§ **Action item**
Below are some entries. Repeat exactly the lines from the one with "Every structure and" through the one with "## The paired strand and its surroundings", and only those.

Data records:
+---+

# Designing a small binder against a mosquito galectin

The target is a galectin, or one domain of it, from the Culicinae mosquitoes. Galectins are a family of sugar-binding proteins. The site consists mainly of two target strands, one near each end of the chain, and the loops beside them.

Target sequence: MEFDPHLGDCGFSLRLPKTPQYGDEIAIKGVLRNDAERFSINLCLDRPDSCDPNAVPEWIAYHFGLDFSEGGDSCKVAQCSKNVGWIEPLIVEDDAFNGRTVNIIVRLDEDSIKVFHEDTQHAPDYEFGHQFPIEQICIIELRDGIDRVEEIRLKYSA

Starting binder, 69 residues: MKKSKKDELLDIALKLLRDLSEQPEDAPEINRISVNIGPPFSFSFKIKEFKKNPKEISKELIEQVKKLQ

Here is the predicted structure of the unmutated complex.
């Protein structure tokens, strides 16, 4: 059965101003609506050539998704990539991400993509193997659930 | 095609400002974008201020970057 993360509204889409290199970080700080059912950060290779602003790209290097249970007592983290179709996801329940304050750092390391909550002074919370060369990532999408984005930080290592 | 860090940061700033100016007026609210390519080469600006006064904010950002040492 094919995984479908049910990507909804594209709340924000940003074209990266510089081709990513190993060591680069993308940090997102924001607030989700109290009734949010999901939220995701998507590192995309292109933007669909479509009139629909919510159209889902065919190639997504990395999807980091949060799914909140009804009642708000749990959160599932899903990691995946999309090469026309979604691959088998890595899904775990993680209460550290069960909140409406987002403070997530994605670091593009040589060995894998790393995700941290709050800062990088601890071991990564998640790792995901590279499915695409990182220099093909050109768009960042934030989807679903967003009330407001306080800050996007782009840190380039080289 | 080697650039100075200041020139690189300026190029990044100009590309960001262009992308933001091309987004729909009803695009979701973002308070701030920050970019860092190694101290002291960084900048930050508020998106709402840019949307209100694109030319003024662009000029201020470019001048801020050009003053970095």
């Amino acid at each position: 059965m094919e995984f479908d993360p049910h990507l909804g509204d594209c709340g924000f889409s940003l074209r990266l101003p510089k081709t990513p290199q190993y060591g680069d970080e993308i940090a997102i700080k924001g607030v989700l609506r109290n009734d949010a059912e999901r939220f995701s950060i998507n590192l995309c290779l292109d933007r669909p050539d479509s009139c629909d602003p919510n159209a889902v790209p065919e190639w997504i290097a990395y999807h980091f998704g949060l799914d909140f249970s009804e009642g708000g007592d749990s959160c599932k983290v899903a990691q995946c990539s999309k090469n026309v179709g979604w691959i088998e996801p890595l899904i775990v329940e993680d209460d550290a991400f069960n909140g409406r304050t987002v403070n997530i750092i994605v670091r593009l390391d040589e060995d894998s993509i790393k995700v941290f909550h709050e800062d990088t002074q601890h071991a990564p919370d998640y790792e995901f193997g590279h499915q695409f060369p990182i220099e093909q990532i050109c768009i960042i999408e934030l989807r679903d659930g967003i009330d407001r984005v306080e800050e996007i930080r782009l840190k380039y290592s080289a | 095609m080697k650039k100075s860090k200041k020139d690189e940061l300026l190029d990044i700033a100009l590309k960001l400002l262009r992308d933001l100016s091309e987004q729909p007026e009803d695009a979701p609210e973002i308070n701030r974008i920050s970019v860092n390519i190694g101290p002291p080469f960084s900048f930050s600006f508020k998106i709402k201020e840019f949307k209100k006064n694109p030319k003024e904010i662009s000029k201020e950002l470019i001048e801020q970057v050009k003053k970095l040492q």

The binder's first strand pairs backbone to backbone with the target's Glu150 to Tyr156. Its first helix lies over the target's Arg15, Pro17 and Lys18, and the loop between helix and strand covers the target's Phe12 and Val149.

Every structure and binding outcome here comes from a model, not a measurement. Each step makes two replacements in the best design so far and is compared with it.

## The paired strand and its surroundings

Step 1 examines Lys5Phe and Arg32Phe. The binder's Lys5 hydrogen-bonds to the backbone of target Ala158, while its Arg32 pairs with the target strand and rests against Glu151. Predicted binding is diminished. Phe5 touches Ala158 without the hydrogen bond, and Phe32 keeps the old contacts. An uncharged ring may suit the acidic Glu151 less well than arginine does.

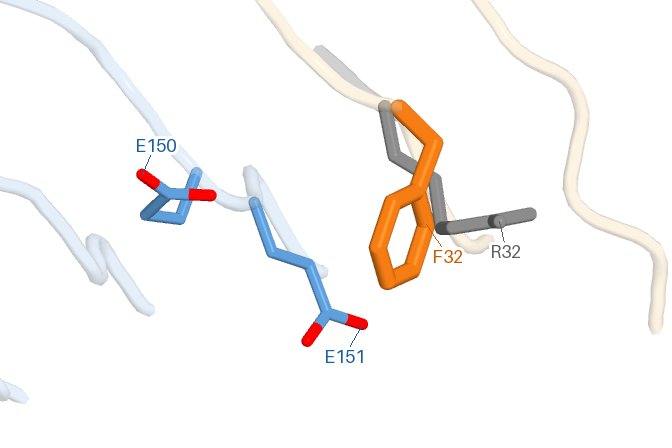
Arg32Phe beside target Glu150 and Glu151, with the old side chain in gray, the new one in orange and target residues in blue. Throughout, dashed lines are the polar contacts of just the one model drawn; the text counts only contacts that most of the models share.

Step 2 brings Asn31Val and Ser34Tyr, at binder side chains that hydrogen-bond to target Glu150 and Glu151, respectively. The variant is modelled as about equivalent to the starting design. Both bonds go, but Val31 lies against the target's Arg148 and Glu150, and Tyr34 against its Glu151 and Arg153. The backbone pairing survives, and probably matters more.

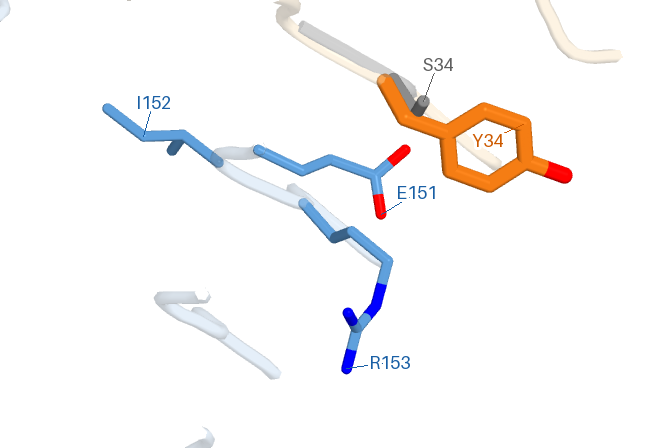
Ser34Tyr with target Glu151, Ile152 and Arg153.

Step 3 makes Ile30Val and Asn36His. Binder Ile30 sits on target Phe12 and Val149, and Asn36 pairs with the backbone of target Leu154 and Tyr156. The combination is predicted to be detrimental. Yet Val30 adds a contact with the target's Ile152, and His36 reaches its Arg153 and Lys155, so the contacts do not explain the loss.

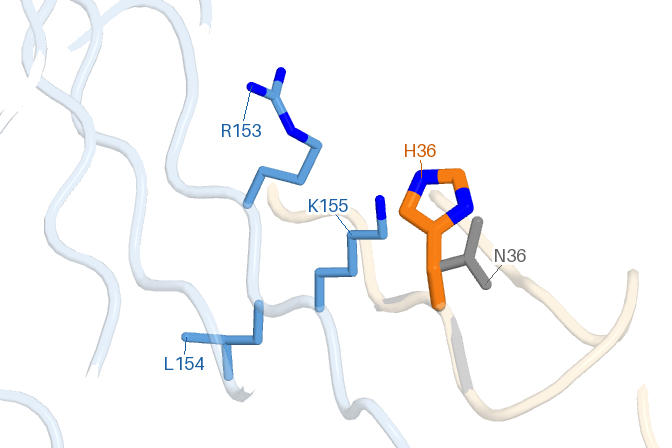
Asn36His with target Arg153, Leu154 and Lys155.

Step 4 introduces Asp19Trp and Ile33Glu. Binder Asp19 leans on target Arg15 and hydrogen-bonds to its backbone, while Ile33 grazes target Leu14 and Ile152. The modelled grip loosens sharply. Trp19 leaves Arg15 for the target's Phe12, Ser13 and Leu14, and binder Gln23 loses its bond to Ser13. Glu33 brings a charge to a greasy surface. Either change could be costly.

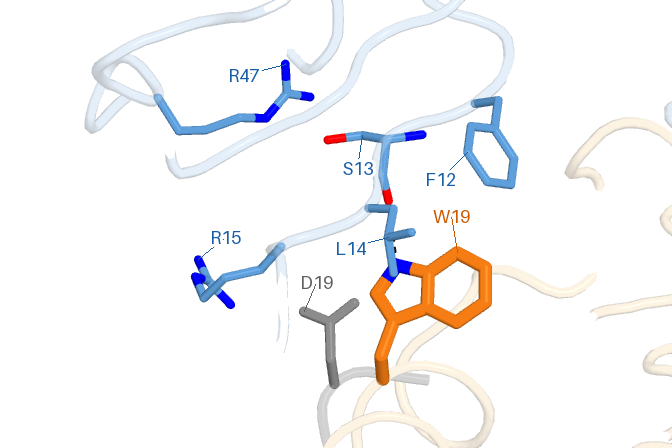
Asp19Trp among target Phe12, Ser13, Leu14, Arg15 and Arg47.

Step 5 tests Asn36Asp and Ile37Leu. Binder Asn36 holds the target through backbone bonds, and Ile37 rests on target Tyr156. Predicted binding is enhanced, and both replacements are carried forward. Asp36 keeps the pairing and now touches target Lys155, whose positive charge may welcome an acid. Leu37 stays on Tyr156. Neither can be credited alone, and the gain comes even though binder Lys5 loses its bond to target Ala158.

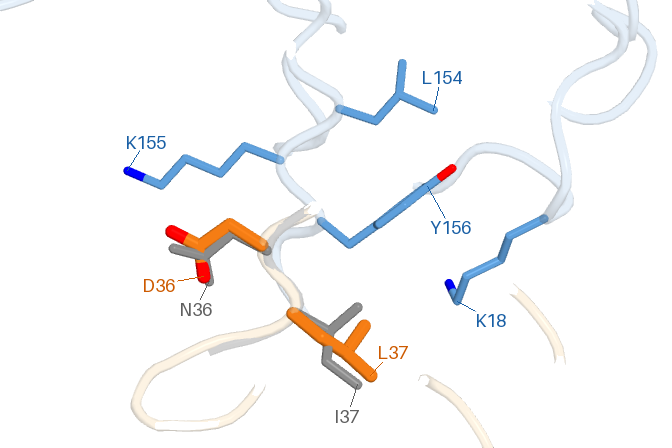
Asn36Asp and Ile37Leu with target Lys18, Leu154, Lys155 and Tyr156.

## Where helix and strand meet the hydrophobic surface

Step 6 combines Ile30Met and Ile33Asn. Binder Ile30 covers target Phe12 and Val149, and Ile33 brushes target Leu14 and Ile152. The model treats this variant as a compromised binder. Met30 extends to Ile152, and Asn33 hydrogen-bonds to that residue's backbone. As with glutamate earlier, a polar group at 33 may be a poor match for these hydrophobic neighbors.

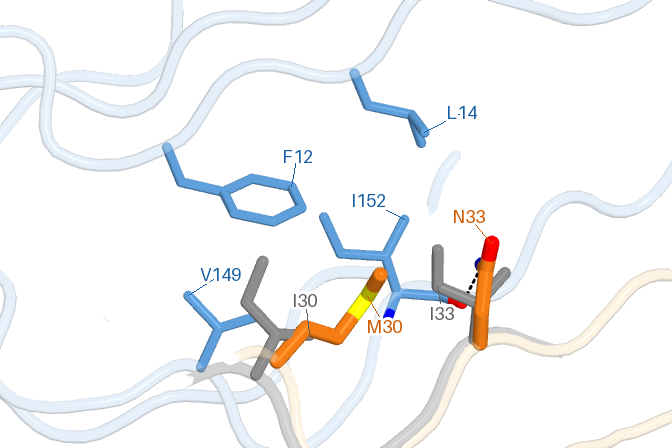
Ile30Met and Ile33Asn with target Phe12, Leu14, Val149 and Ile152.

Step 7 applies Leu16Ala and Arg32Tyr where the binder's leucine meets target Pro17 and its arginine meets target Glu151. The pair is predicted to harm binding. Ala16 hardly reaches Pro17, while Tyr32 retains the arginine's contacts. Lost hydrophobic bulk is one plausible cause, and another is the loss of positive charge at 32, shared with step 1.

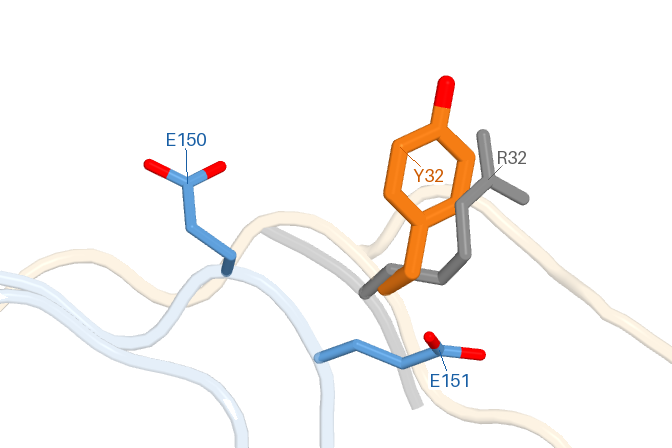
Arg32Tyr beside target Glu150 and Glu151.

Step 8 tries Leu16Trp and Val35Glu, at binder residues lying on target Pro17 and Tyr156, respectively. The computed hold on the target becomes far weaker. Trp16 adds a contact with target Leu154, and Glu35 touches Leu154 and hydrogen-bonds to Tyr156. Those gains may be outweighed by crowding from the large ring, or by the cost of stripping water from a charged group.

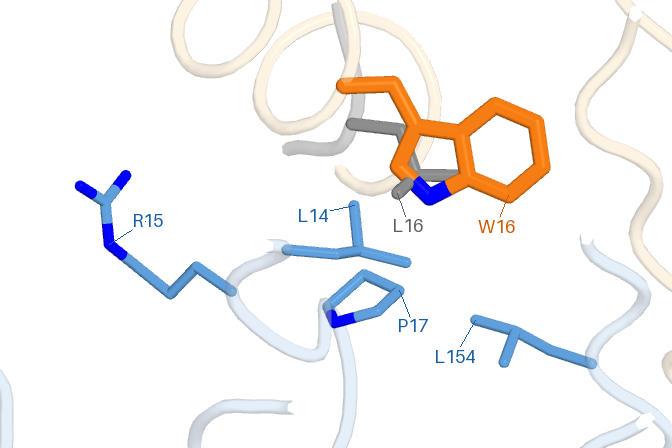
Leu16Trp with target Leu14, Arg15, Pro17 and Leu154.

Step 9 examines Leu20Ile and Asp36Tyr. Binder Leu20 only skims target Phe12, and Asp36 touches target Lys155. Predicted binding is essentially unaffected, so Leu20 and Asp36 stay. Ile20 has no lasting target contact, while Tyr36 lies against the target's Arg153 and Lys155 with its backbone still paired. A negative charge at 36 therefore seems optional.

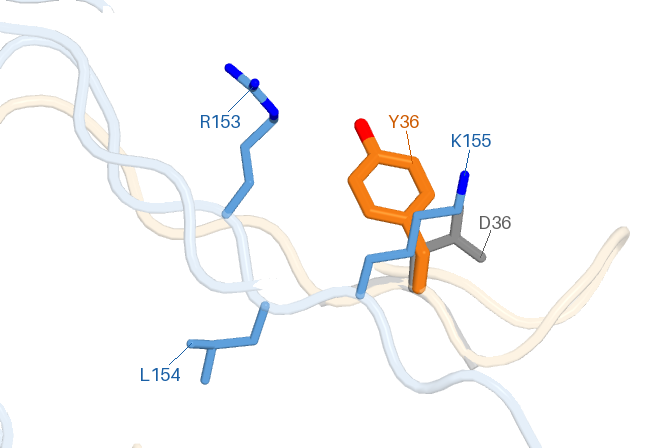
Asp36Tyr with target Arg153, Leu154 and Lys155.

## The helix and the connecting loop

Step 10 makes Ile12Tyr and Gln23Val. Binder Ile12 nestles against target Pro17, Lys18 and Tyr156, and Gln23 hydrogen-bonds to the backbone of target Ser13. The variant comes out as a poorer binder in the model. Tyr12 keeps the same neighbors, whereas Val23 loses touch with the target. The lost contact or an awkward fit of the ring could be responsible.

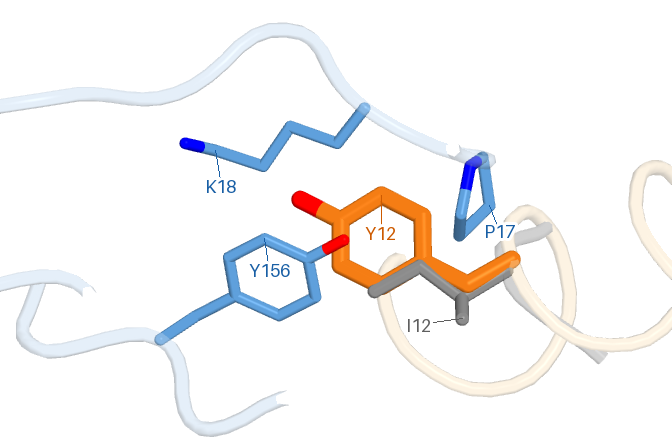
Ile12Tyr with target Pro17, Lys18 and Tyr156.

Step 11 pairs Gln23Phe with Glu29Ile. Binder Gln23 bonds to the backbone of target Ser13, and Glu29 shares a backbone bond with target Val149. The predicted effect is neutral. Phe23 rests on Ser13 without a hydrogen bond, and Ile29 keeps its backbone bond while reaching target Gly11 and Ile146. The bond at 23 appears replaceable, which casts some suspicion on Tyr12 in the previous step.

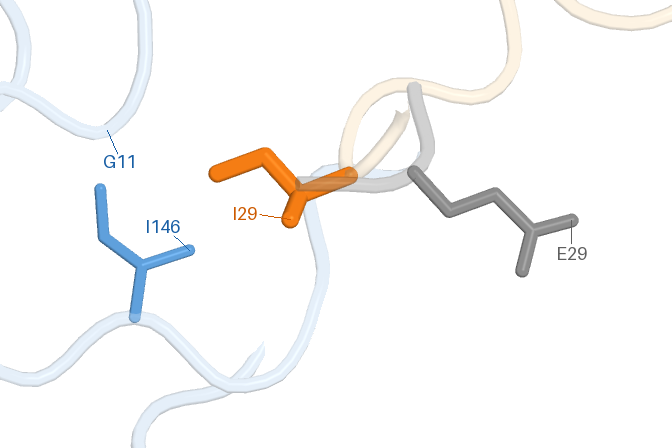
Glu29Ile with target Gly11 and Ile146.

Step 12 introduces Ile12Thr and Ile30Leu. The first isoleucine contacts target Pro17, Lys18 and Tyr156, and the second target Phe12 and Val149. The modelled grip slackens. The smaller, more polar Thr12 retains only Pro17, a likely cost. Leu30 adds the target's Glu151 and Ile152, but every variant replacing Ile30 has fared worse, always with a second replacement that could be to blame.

+---+

§ **Written reply**
Every structure and binding outcome here comes from a model, not a measurement. Each step makes two replacements in the best design so far and is compared with it.

## The paired strand and its surroundings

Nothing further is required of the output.